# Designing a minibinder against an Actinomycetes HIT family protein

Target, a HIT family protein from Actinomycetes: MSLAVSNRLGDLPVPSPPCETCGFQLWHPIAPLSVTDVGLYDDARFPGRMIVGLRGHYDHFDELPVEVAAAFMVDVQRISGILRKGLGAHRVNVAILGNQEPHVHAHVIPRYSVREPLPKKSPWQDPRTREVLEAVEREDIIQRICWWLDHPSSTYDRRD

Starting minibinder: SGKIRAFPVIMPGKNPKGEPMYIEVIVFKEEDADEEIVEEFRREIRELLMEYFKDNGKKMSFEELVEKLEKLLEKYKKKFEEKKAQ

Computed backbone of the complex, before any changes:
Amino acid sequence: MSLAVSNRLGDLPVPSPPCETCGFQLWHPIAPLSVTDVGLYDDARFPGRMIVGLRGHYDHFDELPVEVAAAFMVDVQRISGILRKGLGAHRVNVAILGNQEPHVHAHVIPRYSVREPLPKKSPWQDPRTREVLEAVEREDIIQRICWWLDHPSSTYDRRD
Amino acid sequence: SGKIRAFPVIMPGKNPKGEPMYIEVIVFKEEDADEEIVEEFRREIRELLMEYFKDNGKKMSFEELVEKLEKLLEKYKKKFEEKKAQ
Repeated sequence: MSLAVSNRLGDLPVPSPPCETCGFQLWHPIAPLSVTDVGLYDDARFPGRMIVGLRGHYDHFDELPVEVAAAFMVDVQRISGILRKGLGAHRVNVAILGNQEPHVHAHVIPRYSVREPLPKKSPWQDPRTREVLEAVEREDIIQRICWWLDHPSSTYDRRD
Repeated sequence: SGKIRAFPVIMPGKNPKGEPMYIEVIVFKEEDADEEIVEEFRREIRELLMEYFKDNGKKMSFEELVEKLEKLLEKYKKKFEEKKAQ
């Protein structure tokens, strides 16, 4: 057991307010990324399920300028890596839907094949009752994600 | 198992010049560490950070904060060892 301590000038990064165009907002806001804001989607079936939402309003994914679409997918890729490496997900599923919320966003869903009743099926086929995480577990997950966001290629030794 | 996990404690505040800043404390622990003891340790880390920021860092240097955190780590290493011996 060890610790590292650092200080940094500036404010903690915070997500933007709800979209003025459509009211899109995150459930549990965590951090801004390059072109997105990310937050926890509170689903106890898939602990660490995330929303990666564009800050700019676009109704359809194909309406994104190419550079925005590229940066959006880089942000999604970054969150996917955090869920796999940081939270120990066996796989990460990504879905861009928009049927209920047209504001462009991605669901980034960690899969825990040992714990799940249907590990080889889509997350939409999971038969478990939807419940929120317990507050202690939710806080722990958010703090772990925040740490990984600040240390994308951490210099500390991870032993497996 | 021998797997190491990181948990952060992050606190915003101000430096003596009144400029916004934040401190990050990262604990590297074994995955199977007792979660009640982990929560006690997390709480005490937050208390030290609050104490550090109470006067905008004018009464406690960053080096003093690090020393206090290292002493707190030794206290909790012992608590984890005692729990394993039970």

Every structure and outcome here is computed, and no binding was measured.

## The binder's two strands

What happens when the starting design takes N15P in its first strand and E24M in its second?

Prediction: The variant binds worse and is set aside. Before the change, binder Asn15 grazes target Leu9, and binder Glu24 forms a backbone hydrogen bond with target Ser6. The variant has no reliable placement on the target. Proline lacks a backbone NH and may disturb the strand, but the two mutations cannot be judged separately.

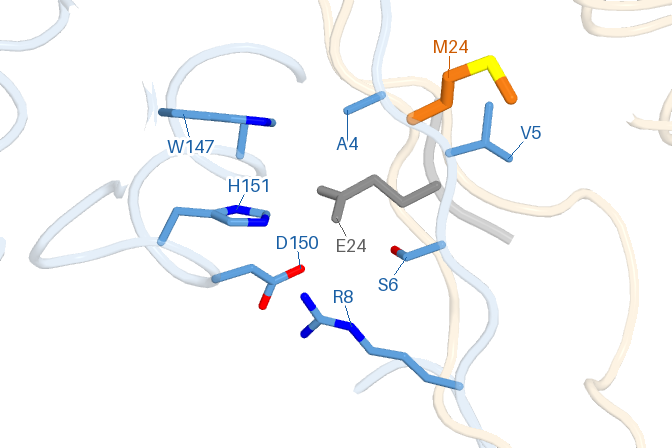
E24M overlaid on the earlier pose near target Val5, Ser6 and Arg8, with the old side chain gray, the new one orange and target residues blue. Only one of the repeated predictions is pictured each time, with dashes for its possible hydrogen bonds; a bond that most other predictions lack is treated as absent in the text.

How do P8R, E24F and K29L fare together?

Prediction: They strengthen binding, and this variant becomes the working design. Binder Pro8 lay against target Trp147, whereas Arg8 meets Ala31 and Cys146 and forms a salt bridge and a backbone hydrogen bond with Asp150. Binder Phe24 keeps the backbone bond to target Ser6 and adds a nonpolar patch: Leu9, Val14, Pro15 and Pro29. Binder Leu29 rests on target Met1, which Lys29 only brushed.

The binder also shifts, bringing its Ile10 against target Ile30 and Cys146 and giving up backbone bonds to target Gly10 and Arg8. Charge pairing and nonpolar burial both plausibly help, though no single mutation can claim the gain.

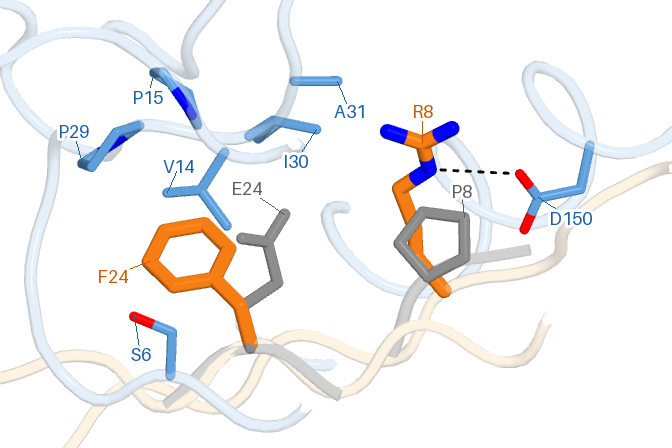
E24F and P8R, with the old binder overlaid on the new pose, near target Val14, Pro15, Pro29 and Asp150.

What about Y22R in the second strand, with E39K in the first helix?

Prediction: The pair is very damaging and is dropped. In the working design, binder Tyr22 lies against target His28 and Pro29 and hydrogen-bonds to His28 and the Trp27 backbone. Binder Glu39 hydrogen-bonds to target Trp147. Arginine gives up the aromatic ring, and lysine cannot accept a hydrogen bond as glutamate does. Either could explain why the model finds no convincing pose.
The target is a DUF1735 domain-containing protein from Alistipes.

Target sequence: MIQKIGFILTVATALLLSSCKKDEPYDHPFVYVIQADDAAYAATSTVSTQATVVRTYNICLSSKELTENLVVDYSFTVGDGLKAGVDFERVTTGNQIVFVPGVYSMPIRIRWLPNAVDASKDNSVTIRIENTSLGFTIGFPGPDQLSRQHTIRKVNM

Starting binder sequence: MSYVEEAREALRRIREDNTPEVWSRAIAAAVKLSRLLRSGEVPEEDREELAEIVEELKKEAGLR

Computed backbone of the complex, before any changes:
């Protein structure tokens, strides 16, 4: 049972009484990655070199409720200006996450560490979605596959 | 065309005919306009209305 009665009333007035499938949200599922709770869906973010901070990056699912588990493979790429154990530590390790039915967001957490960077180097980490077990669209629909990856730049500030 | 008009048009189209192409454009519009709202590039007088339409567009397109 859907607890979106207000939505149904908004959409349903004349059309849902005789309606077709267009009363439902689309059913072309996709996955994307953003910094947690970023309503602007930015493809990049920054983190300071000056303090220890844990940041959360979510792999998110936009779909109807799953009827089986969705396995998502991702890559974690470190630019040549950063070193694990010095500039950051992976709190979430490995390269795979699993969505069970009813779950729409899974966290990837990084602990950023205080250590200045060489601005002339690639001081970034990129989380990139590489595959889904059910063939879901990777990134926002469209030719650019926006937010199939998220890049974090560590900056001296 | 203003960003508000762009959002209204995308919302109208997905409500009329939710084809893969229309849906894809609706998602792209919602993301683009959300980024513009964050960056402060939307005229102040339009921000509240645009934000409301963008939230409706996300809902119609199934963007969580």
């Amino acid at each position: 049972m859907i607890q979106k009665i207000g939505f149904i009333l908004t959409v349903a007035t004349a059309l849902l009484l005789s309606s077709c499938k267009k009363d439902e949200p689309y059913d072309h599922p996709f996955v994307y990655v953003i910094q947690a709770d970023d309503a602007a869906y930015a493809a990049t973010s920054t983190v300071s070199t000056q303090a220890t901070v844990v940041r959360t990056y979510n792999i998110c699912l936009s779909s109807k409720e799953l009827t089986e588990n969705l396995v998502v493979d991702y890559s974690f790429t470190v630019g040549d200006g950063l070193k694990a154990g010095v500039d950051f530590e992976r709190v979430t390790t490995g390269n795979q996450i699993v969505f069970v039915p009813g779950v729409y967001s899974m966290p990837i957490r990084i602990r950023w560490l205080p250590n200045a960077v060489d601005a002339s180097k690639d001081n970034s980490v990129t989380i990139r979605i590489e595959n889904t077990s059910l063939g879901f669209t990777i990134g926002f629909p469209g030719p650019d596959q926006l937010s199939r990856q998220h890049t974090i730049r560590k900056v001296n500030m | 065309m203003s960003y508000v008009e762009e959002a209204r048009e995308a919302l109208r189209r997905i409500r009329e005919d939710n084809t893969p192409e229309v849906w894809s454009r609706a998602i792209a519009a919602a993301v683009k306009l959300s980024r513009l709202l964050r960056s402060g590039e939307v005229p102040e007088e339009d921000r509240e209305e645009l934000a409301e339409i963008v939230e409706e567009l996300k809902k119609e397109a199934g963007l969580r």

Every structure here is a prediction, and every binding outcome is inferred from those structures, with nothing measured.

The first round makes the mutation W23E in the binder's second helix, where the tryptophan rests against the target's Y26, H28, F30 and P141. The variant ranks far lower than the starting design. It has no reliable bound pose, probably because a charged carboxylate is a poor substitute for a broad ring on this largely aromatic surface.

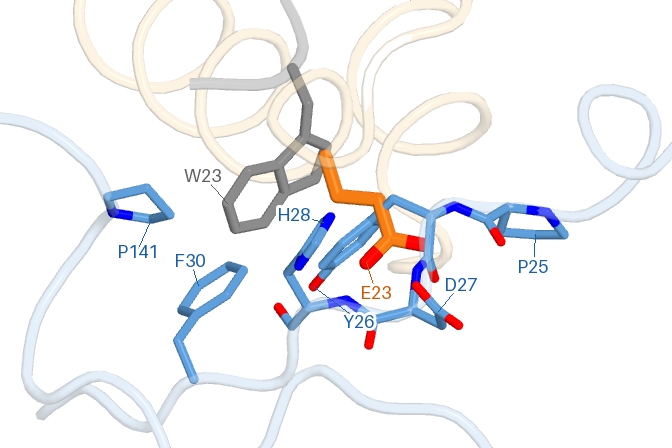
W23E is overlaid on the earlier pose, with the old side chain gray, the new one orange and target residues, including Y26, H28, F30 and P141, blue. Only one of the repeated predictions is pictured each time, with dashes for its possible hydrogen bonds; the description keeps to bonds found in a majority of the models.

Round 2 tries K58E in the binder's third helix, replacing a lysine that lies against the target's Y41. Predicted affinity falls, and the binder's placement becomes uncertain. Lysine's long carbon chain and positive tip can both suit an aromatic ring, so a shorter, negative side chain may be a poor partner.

---------------

WHAT THIS TASK INVOLVES:
Filter the listing above so that only lines holding the word "overlaid" remain, and report those lines.

EXERCISE RESULT:
E24M overlaid on the earlier pose near target Val5, Ser6 and Arg8, with the old side chain gray, the new one orange and target residues blue. Only one of the repeated predictions is pictured each time, with dashes for its possible hydrogen bonds; a bond that most other predictions lack is treated as absent in the text.
E24F and P8R, with the old binder overlaid on the new pose, near target Val14, Pro15, Pro29 and Asp150.
W23E is overlaid on the earlier pose, with the old side chain gray, the new one orange and target residues, including Y26, H28, F30 and P141, blue. Only one of the repeated predictions is pictured each time, with dashes for its possible hydrogen bonds; the description keeps to bonds found in a majority of the models.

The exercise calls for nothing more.